I opened the envelope and sat down on the couch, pulling the single handwritten sheet of paper out and unfolding it.
Dear Mom, Dad, and Bill, it started. It was mostly to let us know she was alive and well and doing fine. She chattered on about how much she was enjoying her classes and the California weather, how much she liked living in the dorms, about her job at the campus book store which would help supplement her living expenses. And then towards the end she told us that she'd met a boy and had been dating him fairly frequently. His name was Darren Maxwell.
Darren Maxwell. I'd never heard that name before in my life, before or after recycling. But for some reason that name gave me a twinge of fear.
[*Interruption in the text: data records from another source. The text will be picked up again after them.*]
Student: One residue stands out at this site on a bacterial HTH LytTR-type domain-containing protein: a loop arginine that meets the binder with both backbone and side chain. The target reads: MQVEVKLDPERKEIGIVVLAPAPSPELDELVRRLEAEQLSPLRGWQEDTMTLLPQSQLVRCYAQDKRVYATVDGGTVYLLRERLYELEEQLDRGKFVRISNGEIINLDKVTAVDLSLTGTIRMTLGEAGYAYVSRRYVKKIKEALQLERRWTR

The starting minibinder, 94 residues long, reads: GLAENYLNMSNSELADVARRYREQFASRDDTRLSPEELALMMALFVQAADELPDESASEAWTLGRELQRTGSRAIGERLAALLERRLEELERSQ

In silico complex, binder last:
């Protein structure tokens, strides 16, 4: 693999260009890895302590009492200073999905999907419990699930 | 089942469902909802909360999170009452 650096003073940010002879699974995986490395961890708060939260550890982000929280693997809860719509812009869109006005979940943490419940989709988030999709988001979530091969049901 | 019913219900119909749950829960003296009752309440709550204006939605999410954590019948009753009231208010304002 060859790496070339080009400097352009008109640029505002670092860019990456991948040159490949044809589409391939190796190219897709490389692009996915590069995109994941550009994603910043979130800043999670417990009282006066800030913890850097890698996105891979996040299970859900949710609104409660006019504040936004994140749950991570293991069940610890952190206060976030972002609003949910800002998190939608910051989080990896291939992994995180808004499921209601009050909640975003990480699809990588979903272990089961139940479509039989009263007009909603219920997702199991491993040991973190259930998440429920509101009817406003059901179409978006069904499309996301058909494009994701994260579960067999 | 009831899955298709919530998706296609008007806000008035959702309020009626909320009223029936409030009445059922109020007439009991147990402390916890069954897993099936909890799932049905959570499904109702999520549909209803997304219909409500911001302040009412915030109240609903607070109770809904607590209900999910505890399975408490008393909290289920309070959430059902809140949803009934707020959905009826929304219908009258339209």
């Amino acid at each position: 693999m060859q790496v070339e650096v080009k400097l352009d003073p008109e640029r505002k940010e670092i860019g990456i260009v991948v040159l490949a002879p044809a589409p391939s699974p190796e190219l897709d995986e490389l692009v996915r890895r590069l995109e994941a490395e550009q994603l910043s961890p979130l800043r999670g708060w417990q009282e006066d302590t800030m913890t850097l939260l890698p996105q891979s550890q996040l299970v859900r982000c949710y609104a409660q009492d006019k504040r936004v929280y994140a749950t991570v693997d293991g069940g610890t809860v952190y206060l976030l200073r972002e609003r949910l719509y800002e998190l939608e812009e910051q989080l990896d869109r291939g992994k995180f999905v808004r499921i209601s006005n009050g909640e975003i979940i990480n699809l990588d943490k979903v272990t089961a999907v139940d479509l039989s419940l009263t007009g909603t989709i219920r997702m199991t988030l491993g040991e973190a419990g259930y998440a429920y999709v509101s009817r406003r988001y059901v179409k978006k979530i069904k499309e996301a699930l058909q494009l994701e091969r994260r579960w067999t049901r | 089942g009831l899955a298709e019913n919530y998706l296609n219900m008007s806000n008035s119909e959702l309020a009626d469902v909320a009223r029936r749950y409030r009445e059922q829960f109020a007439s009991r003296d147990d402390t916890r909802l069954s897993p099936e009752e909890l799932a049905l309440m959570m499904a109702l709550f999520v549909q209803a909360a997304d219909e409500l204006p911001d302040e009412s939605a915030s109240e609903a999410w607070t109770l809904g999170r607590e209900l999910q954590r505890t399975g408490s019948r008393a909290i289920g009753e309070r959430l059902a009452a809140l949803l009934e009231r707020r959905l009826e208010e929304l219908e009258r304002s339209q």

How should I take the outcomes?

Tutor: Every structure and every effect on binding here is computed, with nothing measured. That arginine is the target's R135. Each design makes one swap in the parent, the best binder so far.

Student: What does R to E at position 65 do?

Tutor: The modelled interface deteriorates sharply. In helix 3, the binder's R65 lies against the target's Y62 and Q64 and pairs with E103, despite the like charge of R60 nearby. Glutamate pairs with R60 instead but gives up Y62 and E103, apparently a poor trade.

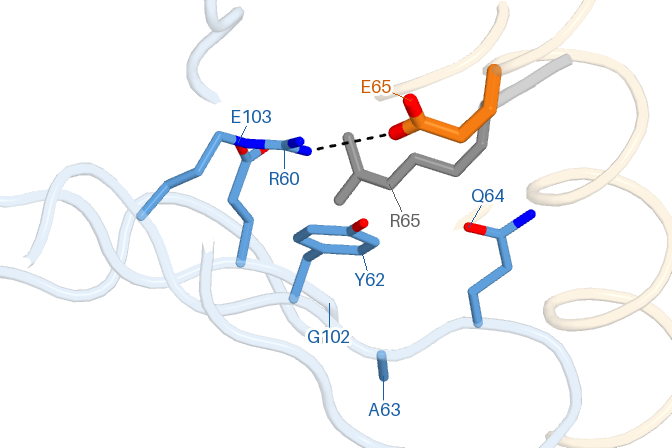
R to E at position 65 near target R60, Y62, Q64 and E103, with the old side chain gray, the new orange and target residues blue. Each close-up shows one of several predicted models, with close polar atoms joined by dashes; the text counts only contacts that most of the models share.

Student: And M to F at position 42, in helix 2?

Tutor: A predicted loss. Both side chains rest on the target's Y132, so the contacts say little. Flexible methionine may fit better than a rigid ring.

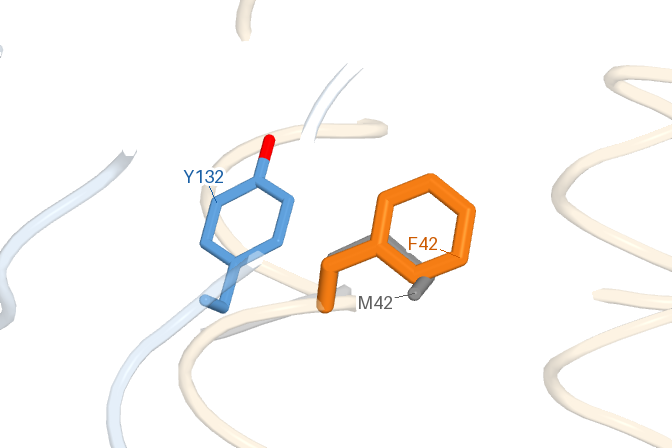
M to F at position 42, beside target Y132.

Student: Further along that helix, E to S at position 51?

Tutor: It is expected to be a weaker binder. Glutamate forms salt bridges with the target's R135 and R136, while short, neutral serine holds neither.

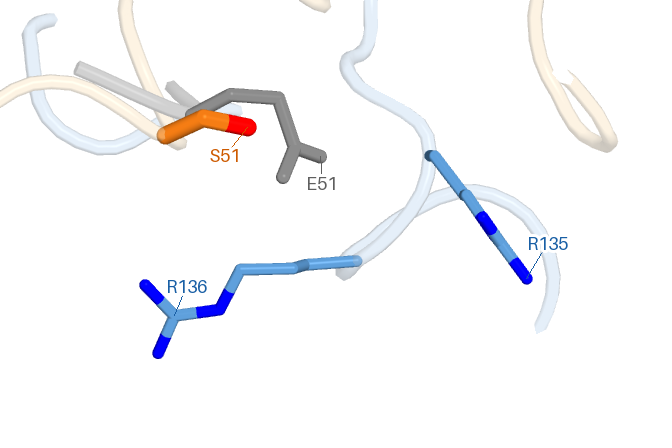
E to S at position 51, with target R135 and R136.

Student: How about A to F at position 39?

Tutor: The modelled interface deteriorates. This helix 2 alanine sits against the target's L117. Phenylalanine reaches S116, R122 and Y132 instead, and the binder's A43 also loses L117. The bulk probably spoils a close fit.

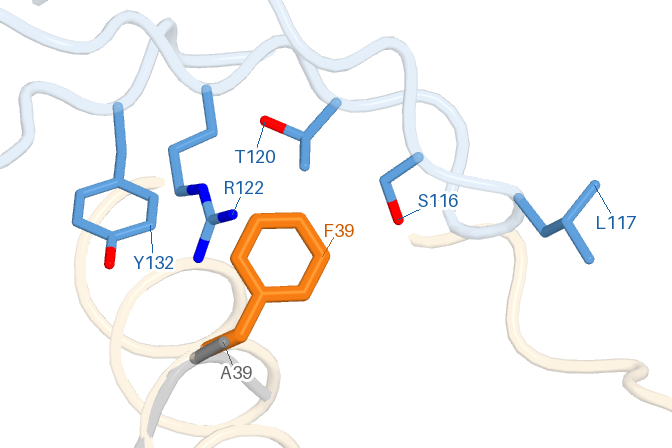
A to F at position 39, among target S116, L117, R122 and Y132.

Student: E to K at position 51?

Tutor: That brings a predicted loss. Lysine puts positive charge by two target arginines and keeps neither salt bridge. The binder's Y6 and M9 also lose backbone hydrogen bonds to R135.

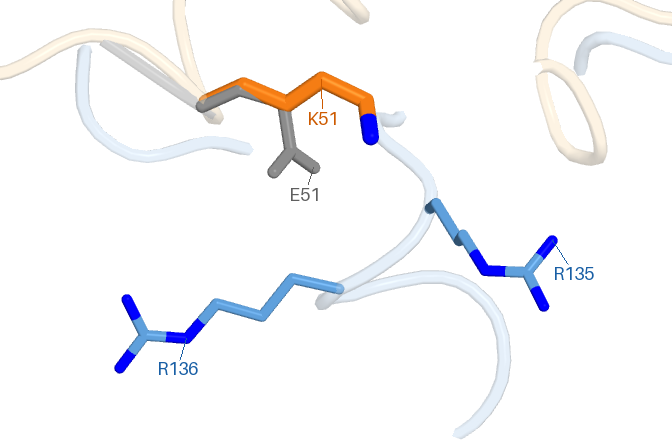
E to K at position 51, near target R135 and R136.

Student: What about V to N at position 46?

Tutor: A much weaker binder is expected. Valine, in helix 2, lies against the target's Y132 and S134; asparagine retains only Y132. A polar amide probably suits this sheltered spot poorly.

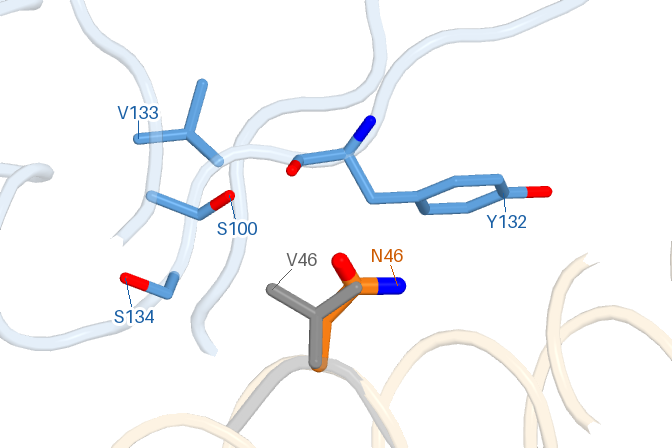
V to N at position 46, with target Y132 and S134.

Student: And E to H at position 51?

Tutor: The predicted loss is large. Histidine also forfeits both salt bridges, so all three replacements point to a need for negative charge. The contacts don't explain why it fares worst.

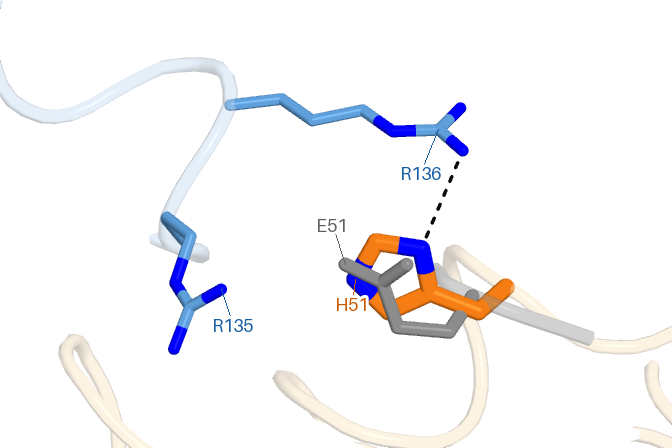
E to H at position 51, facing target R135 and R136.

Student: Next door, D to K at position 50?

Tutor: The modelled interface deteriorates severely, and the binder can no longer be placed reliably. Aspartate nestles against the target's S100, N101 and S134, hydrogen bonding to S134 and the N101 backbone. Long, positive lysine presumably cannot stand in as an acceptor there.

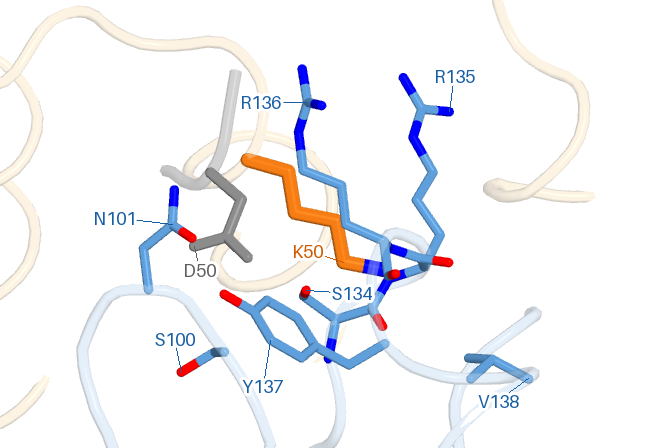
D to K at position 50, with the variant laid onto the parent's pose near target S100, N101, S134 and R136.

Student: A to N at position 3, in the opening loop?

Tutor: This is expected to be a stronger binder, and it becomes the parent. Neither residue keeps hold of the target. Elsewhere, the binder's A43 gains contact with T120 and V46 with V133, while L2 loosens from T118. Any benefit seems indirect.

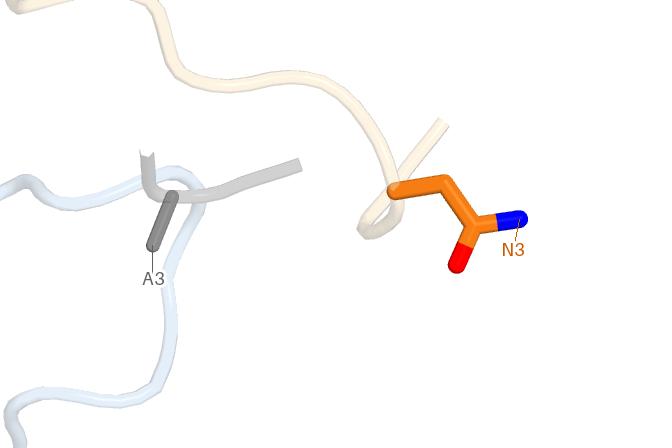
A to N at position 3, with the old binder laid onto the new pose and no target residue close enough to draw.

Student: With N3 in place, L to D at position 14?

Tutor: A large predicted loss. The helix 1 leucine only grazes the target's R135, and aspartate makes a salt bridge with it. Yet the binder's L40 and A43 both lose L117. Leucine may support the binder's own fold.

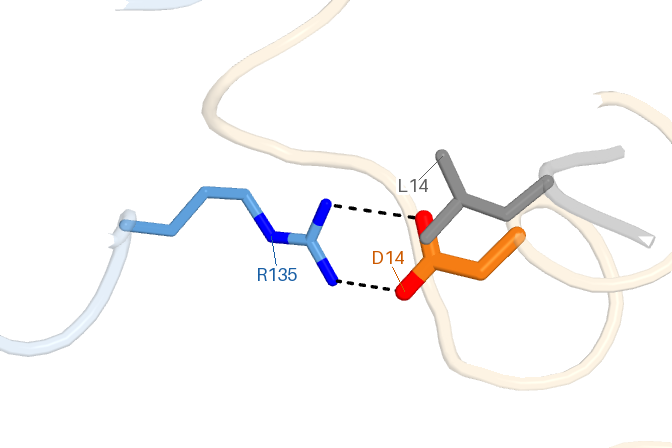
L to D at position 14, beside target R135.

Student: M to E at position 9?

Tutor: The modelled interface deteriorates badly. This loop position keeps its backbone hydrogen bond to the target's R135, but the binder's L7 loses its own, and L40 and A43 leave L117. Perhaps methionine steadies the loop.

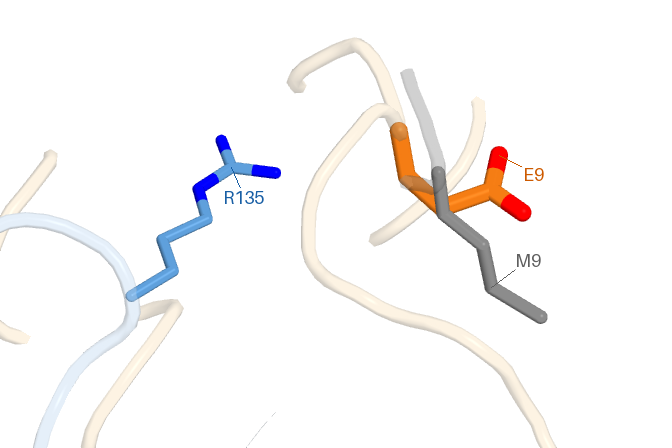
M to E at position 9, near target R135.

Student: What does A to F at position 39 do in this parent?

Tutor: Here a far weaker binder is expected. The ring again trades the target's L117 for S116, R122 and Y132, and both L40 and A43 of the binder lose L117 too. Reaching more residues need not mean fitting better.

I continued to read her decidedly unfeminine handwriting, becoming more nervous in a much more identifiable way. He was a junior at the school attending on a baseball scholarship. A baseball player. He was a sports figure, just like the guy who had been scheduled to cause her death. It should have felt stupid that I was worrying about her just because she was dating a baseball player but it didn't. It made me very uncomfortable. I found myself wondering what kind of car he drove and if he liked to drink at parties.
Troubled, I put the letter back into the envelope and put it back on the table.
"What's the matter Bill?" Mom asked me. "You look kind of pale."